Ultimate library challenge: taming the internet by Jill Lawless.
From the post:
Capturing the unruly, ever-changing internet is like trying to pin down a raging river. But the British Library is going to try.
For centuries, the library has kept a copy of every book, pamphlet, magazine and newspaper published in Britain. Starting on Saturday, it will also be bound to record every British website, e-book, online newsletter and blog in a bid to preserve the nation’s ”digital memory”.
As if that’s not a big enough task, the library also has to make this digital archive available to future researchers – come time, tide or technological change.
The library says the work is urgent. Ever since people began switching from paper and ink to computers and mobile phones, material that would fascinate future historians has been disappearing into a digital black hole.

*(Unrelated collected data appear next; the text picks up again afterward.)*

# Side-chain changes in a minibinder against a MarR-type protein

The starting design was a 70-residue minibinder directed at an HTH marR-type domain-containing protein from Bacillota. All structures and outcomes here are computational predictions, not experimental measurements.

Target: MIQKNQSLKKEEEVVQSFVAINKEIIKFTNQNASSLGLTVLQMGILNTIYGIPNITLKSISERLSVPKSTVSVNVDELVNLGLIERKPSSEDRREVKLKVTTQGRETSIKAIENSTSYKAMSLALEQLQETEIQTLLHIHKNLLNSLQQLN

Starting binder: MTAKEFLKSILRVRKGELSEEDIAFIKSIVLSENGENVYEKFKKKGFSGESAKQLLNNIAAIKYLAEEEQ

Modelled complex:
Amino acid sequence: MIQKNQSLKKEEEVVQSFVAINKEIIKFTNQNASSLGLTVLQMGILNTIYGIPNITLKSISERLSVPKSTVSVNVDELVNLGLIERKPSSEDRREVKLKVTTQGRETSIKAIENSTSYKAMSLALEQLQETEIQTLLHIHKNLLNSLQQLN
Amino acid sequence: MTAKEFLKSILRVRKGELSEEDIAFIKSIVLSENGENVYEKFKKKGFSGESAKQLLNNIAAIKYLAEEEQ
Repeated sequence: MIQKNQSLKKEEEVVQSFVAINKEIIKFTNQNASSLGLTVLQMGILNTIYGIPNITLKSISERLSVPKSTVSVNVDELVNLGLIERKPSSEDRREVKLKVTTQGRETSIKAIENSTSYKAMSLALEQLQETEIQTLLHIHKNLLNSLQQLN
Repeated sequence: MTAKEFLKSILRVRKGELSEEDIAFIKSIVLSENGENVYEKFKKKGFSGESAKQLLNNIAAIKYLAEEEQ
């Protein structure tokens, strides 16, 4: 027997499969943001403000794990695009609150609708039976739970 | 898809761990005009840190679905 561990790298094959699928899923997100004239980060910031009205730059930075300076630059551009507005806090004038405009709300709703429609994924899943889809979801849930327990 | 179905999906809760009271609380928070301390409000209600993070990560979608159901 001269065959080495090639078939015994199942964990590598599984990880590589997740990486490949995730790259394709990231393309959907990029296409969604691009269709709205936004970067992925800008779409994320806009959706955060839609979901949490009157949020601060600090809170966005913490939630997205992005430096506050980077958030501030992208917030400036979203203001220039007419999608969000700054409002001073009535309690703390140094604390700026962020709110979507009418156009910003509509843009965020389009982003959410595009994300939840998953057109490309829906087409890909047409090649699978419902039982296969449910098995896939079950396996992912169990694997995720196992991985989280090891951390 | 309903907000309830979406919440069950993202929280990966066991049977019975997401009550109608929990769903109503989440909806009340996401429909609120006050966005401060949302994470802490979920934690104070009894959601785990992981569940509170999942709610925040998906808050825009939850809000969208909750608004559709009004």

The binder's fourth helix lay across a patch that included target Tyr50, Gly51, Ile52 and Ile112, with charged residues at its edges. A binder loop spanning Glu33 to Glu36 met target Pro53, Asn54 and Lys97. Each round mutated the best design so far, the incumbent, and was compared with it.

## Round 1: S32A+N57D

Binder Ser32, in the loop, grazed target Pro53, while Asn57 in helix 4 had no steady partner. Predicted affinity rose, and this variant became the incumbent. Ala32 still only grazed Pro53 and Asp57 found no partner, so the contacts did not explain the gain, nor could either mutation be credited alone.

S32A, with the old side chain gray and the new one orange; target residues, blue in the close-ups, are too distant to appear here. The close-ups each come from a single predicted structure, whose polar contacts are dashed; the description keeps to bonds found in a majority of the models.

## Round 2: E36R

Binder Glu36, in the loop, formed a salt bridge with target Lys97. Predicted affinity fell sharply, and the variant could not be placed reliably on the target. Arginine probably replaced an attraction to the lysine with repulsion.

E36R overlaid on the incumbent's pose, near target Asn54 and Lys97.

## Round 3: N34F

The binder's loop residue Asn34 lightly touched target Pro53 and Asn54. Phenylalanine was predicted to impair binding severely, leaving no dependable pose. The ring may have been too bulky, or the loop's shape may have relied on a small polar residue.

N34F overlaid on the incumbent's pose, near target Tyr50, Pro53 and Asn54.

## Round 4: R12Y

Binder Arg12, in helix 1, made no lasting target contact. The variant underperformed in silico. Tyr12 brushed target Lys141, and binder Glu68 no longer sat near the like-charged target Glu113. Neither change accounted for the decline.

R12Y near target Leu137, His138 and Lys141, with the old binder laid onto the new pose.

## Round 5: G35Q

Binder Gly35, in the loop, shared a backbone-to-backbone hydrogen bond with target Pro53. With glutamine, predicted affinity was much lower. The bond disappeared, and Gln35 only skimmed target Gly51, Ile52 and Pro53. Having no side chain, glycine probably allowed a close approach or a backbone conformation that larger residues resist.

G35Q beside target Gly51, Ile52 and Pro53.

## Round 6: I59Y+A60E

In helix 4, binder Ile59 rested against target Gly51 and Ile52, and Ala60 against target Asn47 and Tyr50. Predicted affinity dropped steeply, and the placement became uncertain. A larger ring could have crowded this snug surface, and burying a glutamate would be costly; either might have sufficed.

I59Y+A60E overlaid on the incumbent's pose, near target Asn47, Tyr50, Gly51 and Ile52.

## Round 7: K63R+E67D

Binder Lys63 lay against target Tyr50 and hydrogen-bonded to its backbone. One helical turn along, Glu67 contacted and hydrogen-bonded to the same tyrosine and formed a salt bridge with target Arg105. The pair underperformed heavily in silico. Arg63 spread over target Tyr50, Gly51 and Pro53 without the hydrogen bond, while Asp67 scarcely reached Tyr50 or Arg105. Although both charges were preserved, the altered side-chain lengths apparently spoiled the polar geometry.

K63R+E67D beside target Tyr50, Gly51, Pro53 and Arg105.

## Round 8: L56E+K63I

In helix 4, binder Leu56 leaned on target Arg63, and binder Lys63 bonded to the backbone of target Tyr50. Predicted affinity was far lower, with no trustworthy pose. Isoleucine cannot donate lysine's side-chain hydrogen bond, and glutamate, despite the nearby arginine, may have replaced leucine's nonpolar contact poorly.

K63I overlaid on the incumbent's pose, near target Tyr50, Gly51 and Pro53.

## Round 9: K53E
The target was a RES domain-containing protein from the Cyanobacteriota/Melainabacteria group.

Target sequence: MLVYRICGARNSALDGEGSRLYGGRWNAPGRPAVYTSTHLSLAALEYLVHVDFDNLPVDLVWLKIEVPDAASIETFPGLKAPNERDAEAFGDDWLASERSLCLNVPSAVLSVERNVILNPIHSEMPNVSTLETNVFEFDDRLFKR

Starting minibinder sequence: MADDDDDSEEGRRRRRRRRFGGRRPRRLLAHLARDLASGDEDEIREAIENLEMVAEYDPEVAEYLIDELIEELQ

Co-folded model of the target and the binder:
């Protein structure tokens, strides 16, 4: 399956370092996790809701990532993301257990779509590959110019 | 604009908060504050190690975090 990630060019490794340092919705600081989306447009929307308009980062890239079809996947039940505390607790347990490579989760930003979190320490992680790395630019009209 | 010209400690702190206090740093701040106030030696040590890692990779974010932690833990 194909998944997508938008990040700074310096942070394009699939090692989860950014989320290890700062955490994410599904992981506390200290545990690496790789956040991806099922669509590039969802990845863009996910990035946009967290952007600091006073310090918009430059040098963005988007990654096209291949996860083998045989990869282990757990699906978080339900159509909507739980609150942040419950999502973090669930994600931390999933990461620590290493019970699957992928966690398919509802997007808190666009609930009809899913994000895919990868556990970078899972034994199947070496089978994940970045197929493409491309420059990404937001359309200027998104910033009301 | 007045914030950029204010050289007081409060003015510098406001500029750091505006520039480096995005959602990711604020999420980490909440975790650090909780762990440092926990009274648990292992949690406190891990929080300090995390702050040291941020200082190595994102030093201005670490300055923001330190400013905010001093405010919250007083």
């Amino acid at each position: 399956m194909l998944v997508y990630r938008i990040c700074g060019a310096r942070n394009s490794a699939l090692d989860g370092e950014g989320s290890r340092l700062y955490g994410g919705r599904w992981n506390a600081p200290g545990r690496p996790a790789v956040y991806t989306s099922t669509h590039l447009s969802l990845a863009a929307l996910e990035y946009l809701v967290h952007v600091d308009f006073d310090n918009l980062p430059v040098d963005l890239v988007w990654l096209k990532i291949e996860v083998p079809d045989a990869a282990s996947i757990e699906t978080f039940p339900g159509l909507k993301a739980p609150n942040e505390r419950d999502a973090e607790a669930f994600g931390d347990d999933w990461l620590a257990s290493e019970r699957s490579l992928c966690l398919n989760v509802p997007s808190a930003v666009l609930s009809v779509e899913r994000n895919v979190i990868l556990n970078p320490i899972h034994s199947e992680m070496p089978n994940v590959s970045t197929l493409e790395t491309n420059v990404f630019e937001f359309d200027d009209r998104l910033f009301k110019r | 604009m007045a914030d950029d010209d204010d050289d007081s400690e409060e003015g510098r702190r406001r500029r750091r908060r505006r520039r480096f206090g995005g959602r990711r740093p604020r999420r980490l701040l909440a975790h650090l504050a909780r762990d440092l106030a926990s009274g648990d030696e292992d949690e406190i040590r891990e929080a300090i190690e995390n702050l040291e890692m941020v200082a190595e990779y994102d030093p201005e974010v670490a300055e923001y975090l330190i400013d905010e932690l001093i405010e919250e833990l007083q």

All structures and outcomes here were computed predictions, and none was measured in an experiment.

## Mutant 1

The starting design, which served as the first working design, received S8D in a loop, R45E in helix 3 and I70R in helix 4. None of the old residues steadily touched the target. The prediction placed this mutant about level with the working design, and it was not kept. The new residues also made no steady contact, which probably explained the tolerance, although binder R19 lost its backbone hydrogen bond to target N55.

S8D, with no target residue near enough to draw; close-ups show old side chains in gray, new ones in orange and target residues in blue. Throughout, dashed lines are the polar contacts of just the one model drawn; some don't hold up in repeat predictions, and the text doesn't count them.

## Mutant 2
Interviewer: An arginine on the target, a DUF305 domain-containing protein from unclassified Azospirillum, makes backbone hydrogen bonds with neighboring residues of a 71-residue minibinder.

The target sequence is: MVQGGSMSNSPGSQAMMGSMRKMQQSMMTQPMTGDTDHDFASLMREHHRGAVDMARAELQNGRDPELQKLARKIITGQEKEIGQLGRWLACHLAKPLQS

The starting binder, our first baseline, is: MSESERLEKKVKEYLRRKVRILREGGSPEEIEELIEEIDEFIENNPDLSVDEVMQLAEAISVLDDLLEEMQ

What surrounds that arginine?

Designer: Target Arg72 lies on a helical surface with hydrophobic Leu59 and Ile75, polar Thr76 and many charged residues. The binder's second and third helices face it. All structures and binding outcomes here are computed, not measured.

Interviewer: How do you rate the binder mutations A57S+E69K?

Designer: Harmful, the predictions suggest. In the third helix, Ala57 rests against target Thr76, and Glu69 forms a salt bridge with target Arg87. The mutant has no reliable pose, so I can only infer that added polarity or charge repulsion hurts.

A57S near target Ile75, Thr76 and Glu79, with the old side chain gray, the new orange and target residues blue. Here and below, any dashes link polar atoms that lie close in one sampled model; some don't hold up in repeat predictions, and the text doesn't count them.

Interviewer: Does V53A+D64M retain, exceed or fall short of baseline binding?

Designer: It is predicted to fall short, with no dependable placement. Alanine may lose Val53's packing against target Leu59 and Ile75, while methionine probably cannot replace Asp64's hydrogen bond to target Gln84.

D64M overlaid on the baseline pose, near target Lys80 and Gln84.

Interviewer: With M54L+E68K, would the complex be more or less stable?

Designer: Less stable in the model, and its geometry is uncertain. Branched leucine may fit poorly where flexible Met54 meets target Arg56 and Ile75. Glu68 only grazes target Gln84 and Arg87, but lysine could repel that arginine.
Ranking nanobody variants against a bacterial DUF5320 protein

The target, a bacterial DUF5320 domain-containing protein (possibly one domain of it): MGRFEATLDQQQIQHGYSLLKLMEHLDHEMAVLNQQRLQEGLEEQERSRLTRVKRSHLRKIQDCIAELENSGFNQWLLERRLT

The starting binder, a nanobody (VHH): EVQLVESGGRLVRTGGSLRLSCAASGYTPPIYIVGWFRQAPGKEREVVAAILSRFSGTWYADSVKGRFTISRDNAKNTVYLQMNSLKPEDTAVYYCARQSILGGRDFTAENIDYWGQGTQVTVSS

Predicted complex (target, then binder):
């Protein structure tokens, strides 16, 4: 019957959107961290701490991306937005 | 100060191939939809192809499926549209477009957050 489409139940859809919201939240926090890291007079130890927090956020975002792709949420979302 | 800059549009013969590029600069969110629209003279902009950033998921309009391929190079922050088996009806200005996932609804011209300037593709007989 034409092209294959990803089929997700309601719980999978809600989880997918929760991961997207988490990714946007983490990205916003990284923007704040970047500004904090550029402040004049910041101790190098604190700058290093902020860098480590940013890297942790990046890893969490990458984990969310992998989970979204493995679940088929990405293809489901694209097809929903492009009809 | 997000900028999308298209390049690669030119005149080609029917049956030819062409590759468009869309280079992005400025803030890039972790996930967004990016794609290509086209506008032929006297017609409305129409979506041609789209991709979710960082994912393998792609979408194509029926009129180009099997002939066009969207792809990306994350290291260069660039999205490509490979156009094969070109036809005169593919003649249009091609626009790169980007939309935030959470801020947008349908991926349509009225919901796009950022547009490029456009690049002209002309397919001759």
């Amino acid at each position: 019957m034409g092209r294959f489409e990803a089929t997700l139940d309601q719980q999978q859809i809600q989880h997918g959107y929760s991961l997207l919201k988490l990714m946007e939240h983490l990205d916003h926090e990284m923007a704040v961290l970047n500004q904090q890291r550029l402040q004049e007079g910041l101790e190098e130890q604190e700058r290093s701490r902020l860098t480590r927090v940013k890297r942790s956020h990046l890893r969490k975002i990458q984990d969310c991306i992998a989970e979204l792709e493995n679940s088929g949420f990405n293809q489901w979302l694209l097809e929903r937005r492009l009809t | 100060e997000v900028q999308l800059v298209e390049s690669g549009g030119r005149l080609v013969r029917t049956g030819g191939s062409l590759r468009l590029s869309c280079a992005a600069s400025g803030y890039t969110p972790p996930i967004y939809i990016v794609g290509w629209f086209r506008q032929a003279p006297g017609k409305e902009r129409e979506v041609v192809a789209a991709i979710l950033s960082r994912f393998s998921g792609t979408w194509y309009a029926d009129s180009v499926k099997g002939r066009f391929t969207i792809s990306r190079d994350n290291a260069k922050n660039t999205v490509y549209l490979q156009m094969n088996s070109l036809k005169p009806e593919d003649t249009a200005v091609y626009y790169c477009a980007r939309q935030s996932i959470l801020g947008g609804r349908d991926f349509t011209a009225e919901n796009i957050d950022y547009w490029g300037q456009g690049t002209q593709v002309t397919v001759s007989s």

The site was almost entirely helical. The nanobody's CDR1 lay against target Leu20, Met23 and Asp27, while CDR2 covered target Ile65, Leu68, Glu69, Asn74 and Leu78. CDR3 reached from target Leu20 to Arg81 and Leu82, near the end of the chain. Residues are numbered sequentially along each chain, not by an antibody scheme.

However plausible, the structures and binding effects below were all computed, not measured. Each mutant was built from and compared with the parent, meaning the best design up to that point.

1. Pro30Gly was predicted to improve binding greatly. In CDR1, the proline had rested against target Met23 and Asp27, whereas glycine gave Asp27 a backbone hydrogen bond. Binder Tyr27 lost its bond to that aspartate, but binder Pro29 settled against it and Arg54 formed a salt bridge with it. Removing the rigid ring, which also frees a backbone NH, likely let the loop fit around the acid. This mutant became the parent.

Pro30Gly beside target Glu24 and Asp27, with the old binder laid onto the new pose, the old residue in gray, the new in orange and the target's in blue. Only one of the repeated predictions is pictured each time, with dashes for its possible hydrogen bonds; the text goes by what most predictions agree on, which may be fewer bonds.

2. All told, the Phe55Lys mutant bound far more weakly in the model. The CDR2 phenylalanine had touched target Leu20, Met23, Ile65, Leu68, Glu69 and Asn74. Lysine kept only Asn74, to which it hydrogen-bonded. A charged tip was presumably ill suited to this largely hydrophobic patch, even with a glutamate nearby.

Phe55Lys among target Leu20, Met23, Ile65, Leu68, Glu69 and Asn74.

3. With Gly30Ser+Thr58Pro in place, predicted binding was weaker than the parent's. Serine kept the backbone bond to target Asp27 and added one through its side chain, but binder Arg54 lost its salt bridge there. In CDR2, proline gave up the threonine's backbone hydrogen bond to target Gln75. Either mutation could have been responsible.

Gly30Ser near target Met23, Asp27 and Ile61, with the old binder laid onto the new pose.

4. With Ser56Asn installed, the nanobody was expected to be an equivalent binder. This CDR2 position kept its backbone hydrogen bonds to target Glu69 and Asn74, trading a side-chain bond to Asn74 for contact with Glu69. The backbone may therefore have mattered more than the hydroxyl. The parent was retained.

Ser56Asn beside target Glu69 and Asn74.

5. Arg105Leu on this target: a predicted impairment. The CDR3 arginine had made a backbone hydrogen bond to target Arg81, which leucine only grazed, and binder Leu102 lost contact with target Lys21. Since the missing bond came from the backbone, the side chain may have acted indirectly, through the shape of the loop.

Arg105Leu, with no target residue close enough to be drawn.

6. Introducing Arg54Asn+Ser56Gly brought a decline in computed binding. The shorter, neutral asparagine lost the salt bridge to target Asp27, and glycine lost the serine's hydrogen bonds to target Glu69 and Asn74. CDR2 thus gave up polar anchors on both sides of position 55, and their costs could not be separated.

The library says firsthand accounts of everything from the 2005 London transit bombings to Britain’s 2010 election campaign have already vanished.
”Stuff out there on the web is ephemeral,” said Lucie Burgess the library’s head of content strategy. ”The average life of a web page is only 75 days, because websites change, the contents get taken down.
”If we don’t capture this material, a critical piece of the jigsaw puzzle of our understanding of the 21st century will be lost.”
For more details, see Jill’s post or, Click to save the nations digital memory (British Library press release), or 100 websites: Capturing the digital universe (sample of results of archiving with only 100 sites).
The content gathered by the project will be made available to the public.
A welcome venture, particularly since the results will be made available to the public.
An unanswerable question but I do wonder how we would view Greek drama if all of it had been preserved?
Hundreds if not thousands of plays were written and performed every year.
The Complete Greek Drama lists only forty-seven (47) that have survived to this day.
If whole scale preservation is the first step, how do we preserve paths to what’s worth reading in a data labyrinth as a second step?
I first saw this in a tweet by Jason Ronallo.